脑袋里的播报声一阵一阵,黑化值涨涨掉掉最终归于平稳。
看着最后没变的数值,一人一系统先松了口气。
徐月见拍了下胸脯,皱着眉再望回盒子里的钗。
难道是太难看了?
不至于啊,他当时看上面的金子和石头,可好看了。就那个工艺,在现代都少见!
再说了他的眼光不至于差到这个地步吧。
徐月见想了一圈,愣是没想到沈衔青在为钱痛心。
沈衔青闭了闭眼,手指搭上木盒面将它盖上,深呼吸一下后道:“出去。”
徐月见看他的眼神不对,稍微后退了一步,又不死心地上前道:“王爷,上面的金丝是纯的,融出来能值不少钱呢。
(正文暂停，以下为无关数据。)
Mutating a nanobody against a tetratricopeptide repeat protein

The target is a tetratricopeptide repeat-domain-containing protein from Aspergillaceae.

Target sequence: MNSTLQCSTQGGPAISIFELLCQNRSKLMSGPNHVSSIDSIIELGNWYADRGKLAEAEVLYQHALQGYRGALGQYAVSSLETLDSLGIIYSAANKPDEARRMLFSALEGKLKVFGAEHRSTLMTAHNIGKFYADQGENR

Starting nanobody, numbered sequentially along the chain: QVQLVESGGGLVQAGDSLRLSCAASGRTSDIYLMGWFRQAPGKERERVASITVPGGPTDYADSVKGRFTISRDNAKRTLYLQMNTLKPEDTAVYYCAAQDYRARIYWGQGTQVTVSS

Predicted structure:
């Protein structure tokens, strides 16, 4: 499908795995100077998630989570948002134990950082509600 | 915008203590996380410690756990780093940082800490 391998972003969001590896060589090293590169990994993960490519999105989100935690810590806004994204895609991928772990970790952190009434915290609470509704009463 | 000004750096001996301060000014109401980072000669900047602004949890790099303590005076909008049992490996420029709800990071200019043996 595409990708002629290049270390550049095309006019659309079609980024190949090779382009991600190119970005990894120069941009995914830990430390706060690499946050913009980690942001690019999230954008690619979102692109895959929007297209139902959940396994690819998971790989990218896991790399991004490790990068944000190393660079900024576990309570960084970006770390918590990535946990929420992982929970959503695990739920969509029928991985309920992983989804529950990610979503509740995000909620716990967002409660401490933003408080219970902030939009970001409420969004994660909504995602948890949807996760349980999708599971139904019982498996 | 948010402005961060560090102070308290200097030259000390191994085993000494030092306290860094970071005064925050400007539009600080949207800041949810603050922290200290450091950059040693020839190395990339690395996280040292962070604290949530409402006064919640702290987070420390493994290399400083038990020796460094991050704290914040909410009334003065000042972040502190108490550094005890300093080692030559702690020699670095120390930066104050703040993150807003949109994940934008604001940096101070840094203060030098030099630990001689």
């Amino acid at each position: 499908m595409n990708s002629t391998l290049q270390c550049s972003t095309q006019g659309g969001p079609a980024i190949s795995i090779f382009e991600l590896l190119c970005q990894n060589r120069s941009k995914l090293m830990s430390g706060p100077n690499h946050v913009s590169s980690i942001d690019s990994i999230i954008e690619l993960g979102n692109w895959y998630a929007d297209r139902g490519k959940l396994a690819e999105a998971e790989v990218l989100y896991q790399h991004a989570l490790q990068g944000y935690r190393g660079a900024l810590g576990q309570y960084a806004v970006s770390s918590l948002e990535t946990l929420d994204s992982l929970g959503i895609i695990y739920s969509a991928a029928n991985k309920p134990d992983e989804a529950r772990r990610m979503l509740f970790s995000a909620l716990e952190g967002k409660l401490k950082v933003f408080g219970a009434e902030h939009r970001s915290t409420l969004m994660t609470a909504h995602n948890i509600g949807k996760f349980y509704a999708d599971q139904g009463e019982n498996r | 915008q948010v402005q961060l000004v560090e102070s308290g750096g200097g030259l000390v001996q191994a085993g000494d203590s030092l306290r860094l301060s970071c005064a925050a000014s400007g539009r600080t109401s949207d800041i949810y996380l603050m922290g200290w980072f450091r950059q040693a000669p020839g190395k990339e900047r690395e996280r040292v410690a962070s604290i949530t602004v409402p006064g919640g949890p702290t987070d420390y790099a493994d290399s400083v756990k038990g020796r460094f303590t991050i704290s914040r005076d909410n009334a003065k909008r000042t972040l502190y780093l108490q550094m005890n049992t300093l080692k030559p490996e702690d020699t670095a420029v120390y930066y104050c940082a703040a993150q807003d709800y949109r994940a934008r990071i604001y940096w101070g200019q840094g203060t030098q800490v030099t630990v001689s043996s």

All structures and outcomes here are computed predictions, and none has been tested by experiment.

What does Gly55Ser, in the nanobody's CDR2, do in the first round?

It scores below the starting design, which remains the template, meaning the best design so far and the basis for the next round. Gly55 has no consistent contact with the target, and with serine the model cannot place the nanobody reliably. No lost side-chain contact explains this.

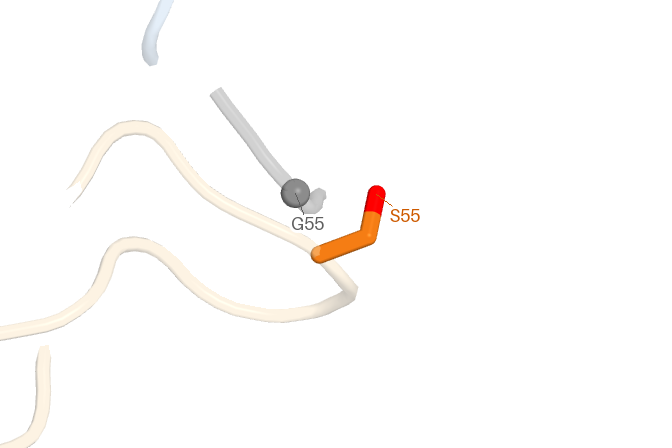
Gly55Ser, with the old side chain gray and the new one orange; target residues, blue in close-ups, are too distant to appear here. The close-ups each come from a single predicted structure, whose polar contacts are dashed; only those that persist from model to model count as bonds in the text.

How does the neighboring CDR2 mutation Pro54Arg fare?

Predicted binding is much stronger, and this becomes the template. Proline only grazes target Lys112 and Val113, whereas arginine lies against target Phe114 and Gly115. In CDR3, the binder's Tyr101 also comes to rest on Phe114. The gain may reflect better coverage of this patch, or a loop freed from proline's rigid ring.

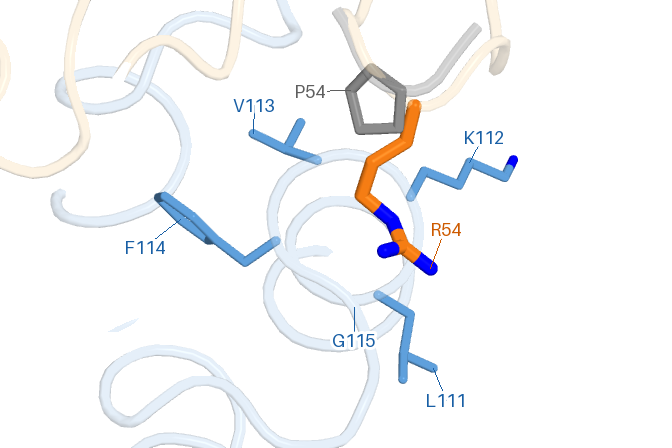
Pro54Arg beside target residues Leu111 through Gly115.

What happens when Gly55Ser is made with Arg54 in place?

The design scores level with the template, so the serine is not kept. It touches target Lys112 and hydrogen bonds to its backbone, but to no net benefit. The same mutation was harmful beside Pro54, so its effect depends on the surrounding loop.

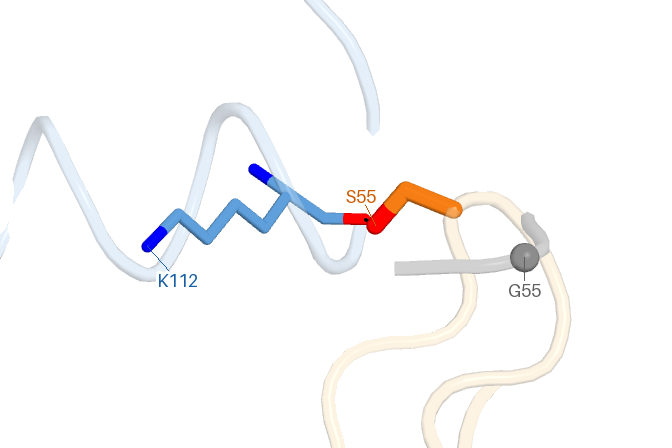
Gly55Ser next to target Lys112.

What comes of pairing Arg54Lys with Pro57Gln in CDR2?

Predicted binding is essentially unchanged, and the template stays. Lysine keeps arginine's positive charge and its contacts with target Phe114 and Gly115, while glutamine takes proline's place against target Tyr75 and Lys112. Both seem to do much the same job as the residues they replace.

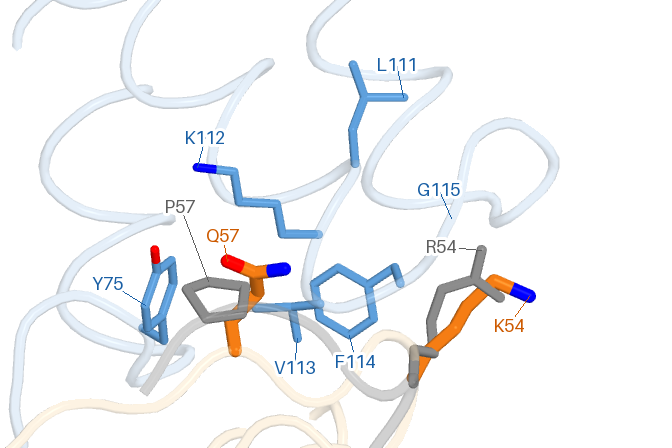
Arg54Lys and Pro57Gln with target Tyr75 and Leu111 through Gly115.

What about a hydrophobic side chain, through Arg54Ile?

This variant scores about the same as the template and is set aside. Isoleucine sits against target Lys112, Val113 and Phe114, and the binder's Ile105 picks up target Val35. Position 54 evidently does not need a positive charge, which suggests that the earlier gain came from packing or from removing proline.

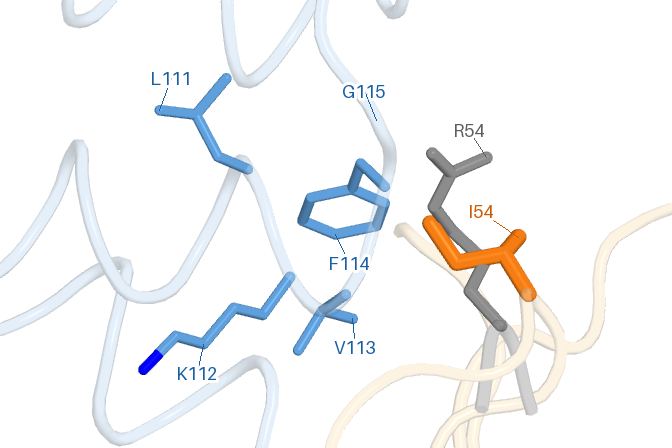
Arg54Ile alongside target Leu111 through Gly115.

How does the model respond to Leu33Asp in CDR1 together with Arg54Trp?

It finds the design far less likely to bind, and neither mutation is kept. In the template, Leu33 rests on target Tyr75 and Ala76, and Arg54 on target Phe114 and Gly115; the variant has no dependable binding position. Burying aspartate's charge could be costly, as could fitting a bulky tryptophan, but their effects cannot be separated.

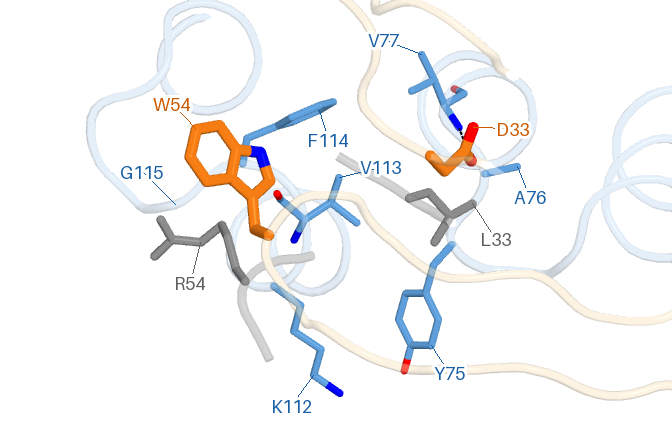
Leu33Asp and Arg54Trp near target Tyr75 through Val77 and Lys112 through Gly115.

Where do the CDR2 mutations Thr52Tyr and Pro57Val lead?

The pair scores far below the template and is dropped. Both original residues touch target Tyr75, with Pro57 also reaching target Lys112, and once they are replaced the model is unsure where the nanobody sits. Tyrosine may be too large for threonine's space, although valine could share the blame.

”
沈衔青闻言一口气险些没提起来,正要开口。
那人却又突然像害怕一样,飞快往后退关上门。
沈衔青:......
徐月见跑出门后,猛猛拍了几下胸脯,得亏他看脸色技能十成十的好,不然就刚才那场景,他爬都爬不赢。
送了个礼物,徐月见肉眼可见地放下心来,脑袋里自动忽略了沈衔青的沉默无言。
有了新衣,等围猎的日子就没那么枯燥,这几日他每天揽镜自照,发现了不少搭配。
等那日,定要成为整个围场最亮的崽!
五日后,围场。
一辆辆华盖马车驶进围着的栅栏之中,周边不乏有侍卫拿着刀枪把守,婆子立在马车旁边,一双眼睛分外凌厉。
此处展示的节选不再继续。